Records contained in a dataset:
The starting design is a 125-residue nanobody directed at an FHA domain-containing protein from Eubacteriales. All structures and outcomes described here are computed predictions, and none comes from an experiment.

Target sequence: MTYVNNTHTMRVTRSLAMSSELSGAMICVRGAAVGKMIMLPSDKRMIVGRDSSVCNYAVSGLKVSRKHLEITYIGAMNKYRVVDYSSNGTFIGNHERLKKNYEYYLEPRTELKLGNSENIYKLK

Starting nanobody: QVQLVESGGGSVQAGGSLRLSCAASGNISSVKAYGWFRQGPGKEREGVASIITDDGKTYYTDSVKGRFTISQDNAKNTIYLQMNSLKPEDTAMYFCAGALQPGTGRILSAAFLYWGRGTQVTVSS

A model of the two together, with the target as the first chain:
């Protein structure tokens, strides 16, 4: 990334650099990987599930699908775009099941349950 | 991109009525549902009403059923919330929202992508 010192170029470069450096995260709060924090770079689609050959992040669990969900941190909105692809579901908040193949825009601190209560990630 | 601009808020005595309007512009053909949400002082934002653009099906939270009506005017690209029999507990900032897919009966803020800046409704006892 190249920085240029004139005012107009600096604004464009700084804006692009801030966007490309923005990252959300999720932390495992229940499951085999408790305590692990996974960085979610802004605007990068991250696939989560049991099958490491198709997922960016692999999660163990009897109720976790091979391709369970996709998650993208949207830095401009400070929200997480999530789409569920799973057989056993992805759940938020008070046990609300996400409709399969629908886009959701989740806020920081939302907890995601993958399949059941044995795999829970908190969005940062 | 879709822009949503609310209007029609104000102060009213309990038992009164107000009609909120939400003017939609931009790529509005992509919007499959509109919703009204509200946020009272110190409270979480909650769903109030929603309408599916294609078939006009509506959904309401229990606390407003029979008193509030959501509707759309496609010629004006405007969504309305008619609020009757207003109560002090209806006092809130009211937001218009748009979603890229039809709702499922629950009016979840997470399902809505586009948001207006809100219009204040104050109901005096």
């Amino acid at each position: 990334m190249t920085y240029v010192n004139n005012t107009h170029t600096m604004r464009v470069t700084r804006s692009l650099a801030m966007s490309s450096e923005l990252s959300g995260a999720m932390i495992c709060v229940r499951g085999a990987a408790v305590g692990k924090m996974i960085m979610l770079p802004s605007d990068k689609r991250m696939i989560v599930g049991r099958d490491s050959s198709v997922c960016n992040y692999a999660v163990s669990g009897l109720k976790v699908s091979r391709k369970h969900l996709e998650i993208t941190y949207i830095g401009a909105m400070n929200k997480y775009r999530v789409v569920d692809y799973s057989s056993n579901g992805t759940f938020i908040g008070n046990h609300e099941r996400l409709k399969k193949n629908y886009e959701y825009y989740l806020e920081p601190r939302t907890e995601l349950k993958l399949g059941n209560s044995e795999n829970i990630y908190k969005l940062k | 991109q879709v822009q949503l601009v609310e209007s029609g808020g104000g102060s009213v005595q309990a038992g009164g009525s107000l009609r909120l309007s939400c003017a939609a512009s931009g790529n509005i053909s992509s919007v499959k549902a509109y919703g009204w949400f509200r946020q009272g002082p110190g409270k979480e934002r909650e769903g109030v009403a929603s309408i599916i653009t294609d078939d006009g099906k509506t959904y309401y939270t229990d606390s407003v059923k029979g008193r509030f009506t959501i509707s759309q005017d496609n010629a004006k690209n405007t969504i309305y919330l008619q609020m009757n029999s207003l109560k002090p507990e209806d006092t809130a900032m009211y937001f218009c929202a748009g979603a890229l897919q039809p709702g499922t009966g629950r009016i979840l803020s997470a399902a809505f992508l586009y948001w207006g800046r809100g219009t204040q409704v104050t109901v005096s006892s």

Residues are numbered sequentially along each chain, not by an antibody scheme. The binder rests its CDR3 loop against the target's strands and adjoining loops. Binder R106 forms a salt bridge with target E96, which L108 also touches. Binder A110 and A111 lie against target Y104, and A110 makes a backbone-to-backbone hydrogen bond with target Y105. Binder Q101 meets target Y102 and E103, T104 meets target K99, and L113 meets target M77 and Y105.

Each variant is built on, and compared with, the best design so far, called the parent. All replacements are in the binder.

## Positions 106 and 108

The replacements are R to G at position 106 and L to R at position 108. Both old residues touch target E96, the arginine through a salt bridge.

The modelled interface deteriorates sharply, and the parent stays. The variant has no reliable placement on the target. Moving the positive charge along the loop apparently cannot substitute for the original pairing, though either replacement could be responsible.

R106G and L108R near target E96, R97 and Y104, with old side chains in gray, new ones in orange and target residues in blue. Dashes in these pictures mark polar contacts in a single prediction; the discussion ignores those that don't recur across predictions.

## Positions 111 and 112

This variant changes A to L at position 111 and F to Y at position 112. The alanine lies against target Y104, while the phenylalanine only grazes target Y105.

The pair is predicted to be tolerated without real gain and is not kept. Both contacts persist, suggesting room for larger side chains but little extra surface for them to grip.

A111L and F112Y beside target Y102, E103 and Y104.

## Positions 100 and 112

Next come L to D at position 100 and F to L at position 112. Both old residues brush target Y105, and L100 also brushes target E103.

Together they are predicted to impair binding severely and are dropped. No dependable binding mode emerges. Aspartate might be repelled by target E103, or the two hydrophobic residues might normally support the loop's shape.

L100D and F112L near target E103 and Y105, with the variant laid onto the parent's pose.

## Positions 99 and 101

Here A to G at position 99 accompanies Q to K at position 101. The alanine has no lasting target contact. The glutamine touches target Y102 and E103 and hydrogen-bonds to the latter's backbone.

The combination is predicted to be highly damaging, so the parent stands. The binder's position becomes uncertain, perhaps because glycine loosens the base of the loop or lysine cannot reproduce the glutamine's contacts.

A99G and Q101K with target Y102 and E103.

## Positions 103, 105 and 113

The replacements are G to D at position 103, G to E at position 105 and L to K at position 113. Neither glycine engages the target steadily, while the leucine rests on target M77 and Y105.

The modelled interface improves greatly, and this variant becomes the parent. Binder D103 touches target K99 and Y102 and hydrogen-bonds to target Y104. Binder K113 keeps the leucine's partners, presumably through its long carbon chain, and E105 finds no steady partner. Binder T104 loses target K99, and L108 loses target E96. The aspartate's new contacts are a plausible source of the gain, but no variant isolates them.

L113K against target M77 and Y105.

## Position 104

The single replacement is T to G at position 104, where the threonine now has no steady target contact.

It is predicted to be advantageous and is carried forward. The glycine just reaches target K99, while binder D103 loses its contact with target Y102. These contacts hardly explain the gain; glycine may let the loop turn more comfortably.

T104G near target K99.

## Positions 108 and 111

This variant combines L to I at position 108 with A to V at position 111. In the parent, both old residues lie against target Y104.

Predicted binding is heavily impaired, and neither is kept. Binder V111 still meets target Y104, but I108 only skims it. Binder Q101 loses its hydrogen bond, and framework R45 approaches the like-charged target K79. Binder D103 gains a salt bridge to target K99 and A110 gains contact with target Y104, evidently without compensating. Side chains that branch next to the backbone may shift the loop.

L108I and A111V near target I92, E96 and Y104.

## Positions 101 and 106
==
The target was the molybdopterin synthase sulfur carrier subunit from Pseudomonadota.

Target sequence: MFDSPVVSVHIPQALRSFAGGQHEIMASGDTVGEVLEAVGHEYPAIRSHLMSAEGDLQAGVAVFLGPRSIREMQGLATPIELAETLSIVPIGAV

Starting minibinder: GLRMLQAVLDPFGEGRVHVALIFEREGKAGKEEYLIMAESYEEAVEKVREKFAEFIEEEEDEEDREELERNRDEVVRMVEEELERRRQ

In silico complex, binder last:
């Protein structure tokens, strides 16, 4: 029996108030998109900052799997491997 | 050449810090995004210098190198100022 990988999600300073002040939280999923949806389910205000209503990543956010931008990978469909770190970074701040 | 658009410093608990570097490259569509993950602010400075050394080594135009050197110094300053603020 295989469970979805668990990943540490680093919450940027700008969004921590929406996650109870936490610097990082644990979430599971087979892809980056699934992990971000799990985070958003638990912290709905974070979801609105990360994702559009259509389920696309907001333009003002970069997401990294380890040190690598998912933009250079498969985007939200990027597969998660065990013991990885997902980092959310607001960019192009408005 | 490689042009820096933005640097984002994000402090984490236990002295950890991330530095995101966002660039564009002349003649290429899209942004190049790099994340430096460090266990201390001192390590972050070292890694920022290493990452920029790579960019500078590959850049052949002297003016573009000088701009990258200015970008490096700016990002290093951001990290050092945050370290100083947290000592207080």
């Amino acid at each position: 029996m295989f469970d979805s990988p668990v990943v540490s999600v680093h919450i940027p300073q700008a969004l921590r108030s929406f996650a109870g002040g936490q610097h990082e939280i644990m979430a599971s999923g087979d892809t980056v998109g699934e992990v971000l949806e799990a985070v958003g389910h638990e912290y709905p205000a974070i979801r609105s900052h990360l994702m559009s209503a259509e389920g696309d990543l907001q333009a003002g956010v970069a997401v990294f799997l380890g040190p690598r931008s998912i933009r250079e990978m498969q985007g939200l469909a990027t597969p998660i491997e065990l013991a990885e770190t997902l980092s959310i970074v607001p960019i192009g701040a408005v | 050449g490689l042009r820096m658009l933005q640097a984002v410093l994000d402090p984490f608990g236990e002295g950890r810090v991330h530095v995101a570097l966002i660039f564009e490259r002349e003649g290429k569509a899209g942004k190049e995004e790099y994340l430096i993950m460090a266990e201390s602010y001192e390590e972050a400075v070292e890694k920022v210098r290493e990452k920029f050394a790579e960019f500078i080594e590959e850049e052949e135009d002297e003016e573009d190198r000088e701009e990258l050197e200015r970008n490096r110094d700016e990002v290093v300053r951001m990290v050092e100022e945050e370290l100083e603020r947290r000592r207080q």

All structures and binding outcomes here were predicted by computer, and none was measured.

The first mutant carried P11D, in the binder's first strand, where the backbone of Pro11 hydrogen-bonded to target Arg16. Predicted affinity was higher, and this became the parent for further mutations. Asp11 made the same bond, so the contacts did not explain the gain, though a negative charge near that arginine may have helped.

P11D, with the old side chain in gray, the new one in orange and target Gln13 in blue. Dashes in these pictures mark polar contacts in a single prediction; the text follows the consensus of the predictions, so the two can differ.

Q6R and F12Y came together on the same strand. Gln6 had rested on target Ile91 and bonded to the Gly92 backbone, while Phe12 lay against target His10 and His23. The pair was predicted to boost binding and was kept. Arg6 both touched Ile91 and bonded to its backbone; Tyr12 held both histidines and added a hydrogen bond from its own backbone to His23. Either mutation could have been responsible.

- _Exercise objective_: Check each line of the records above for the string "along", and report every line that has it.

- _Your solution_:
Residues are numbered sequentially along each chain, not by an antibody scheme. The binder rests its CDR3 loop against the target's strands and adjoining loops. Binder R106 forms a salt bridge with target E96, which L108 also touches. Binder A110 and A111 lie against target Y104, and A110 makes a backbone-to-backbone hydrogen bond with target Y105. Binder Q101 meets target Y102 and E103, T104 meets target K99, and L113 meets target M77 and Y105.
The modelled interface deteriorates sharply, and the parent stays. The variant has no reliable placement on the target. Moving the positive charge along the loop apparently cannot substitute for the original pairing, though either replacement could be responsible.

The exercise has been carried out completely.